Higher Food Prices

There\’s a very simple solution here you know?

Food prices are accelerating at their fastest rate since records began, fuelling a rise in the average family\’s shopping bill of £750 a year.

A very simple solution indeed.

The CAP costs an average family of four in Europe £16 a week in taxes and higher food prices.

£16 a week is £832 a year.

Thus, abolish CAP and you\’ll cancel out food price inflation. A good reason to do it, no?

6 thoughts on “Higher Food Prices”

  1. You don’t do the shopping do you??

    Food prices have gone up on produce from outside the EU. (e.g. butter went up over 30% for both U.K. and N.Z. brands.)
    Prices are affected by costs of feed / fertilizer, transport; amount of production, demand and, outside the Eurozone, exchange rates.

    If you do away with CAP it will give you a cash bonus for one year.
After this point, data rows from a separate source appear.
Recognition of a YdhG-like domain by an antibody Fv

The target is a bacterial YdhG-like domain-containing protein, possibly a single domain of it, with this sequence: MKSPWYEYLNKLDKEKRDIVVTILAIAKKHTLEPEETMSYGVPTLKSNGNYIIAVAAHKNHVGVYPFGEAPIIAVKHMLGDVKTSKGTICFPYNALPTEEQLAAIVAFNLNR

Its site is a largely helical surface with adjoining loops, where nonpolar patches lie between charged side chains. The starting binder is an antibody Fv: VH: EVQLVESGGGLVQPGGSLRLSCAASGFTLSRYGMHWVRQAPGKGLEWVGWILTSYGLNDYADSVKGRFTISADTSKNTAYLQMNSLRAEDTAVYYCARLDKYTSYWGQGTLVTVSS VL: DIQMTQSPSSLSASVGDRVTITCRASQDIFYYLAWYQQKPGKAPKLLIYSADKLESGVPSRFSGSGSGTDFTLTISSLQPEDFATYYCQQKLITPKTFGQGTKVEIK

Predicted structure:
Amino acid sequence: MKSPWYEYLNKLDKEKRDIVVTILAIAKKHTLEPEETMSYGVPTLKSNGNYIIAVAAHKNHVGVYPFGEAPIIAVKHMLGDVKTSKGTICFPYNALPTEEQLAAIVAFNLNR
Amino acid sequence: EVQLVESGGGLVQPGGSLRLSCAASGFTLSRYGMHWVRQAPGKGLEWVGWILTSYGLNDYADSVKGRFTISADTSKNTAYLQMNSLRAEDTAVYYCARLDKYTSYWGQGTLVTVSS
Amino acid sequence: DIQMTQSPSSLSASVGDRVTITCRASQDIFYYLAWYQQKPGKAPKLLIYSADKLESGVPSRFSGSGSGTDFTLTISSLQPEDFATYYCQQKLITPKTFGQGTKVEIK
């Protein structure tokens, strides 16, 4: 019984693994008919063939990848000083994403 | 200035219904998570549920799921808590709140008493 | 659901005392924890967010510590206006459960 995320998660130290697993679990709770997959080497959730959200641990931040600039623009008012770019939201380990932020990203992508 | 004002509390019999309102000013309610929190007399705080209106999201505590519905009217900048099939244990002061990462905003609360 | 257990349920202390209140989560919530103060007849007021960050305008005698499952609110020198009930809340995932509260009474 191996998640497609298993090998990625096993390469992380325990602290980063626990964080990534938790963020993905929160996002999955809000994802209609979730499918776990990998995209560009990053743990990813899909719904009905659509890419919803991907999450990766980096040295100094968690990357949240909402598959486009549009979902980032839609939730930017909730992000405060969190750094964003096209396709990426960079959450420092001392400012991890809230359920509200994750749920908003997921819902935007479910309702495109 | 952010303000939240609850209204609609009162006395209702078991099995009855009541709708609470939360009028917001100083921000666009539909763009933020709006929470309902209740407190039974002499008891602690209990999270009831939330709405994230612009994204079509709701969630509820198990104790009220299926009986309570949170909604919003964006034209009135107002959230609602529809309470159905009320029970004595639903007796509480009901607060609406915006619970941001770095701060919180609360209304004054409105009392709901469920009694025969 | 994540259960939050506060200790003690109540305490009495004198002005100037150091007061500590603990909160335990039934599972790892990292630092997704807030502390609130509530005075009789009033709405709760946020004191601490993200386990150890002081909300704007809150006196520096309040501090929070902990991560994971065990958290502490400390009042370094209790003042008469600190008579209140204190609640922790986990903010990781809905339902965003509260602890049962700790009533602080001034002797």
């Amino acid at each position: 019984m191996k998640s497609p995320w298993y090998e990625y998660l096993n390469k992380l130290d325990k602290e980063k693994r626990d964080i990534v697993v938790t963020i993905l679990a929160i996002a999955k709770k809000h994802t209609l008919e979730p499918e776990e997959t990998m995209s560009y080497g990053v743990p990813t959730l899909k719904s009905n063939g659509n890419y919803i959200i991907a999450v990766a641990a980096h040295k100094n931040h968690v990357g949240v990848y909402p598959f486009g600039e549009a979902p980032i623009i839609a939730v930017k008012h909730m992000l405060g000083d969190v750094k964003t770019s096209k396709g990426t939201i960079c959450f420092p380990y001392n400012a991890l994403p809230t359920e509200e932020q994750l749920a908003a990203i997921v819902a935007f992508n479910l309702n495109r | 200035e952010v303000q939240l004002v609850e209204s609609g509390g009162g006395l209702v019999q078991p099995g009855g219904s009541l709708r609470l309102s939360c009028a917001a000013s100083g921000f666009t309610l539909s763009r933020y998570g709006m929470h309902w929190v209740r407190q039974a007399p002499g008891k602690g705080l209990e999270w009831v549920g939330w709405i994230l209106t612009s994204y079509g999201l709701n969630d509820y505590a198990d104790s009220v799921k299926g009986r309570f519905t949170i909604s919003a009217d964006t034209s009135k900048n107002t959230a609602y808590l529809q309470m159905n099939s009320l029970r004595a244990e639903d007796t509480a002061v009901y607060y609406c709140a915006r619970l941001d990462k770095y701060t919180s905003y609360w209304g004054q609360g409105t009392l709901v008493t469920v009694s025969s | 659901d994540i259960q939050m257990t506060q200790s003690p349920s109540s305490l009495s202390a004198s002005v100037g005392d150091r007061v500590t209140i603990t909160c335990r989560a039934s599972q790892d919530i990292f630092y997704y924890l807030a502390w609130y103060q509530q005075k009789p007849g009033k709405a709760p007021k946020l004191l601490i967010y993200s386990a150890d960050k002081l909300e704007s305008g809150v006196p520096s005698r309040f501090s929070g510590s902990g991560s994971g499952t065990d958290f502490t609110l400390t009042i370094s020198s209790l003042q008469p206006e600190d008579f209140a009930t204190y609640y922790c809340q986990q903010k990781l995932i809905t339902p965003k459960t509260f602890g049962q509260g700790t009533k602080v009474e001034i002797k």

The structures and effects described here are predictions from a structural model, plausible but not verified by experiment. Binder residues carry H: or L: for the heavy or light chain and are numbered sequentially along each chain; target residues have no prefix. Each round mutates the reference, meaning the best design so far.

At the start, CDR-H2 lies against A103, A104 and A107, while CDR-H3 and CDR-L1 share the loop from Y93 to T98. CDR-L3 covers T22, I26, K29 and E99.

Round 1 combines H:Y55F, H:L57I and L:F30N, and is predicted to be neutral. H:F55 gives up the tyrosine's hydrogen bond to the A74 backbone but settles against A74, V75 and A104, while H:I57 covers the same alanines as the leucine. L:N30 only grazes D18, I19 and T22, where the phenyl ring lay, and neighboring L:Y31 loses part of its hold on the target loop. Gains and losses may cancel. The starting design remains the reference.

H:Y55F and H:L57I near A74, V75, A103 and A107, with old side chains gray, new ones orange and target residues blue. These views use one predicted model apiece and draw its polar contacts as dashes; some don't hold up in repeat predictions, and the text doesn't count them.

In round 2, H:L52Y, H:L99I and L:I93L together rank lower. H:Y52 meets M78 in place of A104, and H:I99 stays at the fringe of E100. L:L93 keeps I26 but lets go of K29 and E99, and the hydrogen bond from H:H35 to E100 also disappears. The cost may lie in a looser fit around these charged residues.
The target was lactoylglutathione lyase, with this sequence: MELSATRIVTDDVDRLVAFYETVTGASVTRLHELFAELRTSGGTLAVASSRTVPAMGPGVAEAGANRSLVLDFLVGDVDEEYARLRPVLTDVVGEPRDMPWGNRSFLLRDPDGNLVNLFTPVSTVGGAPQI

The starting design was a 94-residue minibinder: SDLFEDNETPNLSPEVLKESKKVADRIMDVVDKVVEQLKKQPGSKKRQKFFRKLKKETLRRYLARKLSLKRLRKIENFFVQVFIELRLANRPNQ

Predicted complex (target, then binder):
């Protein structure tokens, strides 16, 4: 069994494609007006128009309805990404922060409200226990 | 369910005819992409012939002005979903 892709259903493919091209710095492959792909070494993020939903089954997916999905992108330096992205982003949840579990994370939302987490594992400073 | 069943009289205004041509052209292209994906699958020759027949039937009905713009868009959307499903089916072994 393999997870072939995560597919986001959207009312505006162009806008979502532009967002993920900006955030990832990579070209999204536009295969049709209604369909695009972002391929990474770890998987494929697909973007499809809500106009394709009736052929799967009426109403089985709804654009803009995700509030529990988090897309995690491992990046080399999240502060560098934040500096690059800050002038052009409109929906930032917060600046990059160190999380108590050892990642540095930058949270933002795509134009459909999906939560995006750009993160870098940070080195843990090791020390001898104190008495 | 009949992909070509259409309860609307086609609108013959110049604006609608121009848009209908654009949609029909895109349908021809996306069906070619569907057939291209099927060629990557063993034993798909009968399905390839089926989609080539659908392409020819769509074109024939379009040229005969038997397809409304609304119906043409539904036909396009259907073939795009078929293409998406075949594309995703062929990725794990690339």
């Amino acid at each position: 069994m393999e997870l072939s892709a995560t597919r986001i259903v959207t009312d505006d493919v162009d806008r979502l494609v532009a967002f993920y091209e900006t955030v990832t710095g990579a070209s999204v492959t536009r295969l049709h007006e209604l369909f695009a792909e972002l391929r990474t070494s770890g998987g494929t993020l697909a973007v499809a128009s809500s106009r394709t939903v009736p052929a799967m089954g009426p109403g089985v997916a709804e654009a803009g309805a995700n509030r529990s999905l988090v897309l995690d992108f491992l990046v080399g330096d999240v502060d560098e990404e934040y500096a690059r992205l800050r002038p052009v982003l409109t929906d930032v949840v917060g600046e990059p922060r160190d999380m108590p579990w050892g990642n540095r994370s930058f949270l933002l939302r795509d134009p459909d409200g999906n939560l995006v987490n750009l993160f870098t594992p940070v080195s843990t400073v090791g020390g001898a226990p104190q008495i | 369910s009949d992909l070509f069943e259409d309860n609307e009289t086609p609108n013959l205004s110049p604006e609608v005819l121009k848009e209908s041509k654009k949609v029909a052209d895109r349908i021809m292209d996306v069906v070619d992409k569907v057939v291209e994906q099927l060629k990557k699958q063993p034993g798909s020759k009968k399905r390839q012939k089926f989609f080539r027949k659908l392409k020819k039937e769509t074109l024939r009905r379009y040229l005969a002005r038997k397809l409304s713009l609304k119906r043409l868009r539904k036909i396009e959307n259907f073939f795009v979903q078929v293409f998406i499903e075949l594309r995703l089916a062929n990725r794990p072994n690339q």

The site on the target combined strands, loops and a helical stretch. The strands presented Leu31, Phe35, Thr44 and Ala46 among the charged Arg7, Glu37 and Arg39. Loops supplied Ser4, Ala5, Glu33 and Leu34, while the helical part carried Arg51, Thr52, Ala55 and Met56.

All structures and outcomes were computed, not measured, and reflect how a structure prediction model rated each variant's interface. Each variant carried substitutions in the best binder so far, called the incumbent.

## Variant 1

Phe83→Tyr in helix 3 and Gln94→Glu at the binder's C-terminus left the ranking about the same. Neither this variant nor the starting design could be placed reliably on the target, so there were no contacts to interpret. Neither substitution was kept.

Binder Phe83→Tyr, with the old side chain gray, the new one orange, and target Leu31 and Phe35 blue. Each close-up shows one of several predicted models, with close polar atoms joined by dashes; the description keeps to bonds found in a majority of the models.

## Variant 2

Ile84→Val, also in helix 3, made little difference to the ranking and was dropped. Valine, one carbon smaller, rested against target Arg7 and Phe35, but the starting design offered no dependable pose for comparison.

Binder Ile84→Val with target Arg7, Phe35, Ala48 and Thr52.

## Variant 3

The following year you will still have to cope with your price inflation plus the political consequences of abolishing CAP.

  2. The second year, that saving will disappear into price increases that come as a result of abolishing CAP. Those increases will be adding to your inflation figure.
    (You’ll have to handle it right to get the bonus the first year.)

  3. saving will disappear into price increases that come as a result of abolishing CAP

    Surely abolishing CAP will also abolish the quota system, and with rising prices farmers will be encouraged to produce more. Remember CAP used to pay farmers to produce food, now it increasingly pays them not to.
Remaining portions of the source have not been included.